The Los Angeles Times published its last standalone Book Review (LATBR) on Sunday, July 27. It must have been difficult reading for subscribers who've been lamenting the loss of the LATBR since news of its demise broke on July 21. L.A. Times book coverage, what remains, supposedly will be grafted into the larger paper. Cue my unimpressed cheer.
It's not that you couldn't have seen this coming. Over the past year, death knells have been sounding ad nauseam for every subsidiary of the printed word. Newspapers are dying; publishers are struggling; essayists are flopping; book reviews are becoming extinct. No one is reading, at least not as much as they used to, and with less patience.

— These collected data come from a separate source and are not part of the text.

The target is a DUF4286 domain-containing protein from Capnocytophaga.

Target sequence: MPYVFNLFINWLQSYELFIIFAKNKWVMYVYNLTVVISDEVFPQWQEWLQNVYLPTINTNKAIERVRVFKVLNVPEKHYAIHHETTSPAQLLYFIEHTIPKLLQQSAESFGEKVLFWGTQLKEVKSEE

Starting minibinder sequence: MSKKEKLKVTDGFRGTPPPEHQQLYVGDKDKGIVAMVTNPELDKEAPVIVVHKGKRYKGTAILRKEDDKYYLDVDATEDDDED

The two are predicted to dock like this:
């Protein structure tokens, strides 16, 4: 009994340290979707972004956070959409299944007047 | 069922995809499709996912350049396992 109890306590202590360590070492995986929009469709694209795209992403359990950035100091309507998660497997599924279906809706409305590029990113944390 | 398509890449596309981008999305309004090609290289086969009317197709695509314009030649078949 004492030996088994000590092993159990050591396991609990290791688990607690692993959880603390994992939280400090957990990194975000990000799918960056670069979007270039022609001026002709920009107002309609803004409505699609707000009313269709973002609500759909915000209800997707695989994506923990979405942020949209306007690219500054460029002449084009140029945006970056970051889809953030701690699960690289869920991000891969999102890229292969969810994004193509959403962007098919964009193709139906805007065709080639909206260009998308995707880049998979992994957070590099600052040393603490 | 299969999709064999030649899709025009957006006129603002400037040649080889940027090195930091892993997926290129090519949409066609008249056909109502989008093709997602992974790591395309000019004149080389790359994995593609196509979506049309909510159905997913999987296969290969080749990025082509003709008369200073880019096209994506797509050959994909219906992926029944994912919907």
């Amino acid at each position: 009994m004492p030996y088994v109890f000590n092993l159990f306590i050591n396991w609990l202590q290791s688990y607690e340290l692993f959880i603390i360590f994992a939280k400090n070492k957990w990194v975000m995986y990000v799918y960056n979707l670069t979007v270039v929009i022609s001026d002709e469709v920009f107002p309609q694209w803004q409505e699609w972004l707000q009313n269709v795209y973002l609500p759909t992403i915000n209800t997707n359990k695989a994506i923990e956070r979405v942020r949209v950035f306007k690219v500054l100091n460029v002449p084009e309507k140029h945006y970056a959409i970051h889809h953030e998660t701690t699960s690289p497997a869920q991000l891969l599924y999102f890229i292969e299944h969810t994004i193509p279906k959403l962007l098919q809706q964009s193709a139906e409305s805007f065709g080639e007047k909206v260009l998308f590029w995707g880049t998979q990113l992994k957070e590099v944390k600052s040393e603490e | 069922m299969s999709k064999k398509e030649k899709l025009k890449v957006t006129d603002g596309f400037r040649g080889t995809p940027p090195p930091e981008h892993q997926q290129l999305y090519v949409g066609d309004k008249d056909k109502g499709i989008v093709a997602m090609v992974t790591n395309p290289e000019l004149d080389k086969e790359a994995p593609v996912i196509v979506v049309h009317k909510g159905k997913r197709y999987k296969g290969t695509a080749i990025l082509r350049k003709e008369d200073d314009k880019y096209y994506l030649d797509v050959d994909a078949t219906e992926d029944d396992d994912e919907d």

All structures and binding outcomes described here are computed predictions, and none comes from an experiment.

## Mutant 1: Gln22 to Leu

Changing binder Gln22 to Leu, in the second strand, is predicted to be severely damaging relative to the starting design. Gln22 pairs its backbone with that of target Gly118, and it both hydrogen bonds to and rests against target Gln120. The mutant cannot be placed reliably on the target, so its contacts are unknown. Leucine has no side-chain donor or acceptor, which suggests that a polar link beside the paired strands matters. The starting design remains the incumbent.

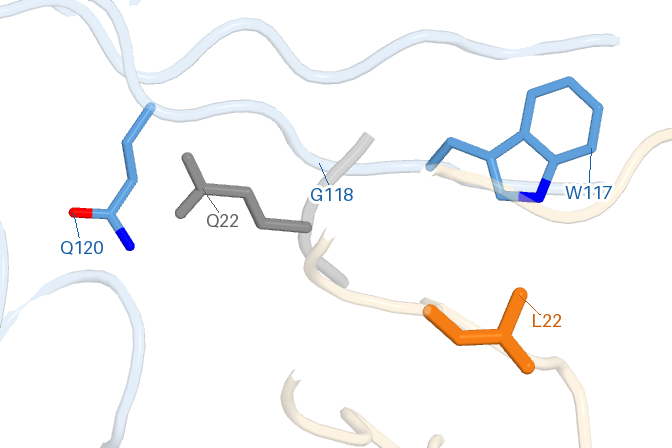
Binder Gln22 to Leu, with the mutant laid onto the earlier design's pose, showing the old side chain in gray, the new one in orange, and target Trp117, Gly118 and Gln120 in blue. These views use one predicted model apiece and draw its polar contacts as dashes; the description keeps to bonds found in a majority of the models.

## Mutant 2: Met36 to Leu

It's still remarkable to witness one of the Goliaths fall—if only for how it exposes the flawed sense that something so established couldn't be flushed away so fast. A July 7th memo from the Tribune Company's chief innovation officer seems to rail against just this outcome. "Heard a conversation about how Book reporting doesn't generate revenue and may have to go away," writes Lee Abrams. "WAIT! Maybe Book reviews and coverage are one of those things that don't generate revenue right now, BUT—are trademarks for newspapers and elicit high passion from readers."
Abrams is on to something, until he offers a less-than-innovative plan for revamping book sections—which are "maybe too scholarly"—by including more popular, retail-oriented picks. If the Tribune Company messed up in axing the LATBR, at least it got one thing right: Abrams' fix wouldn't have made anyone any less upset.
We want our culture, and we want it uncompromising. In a public letter, four former editors of the Review condemn the decision as a "philistine blunder that insults the cultural ambition of [Los Angeles] and the region."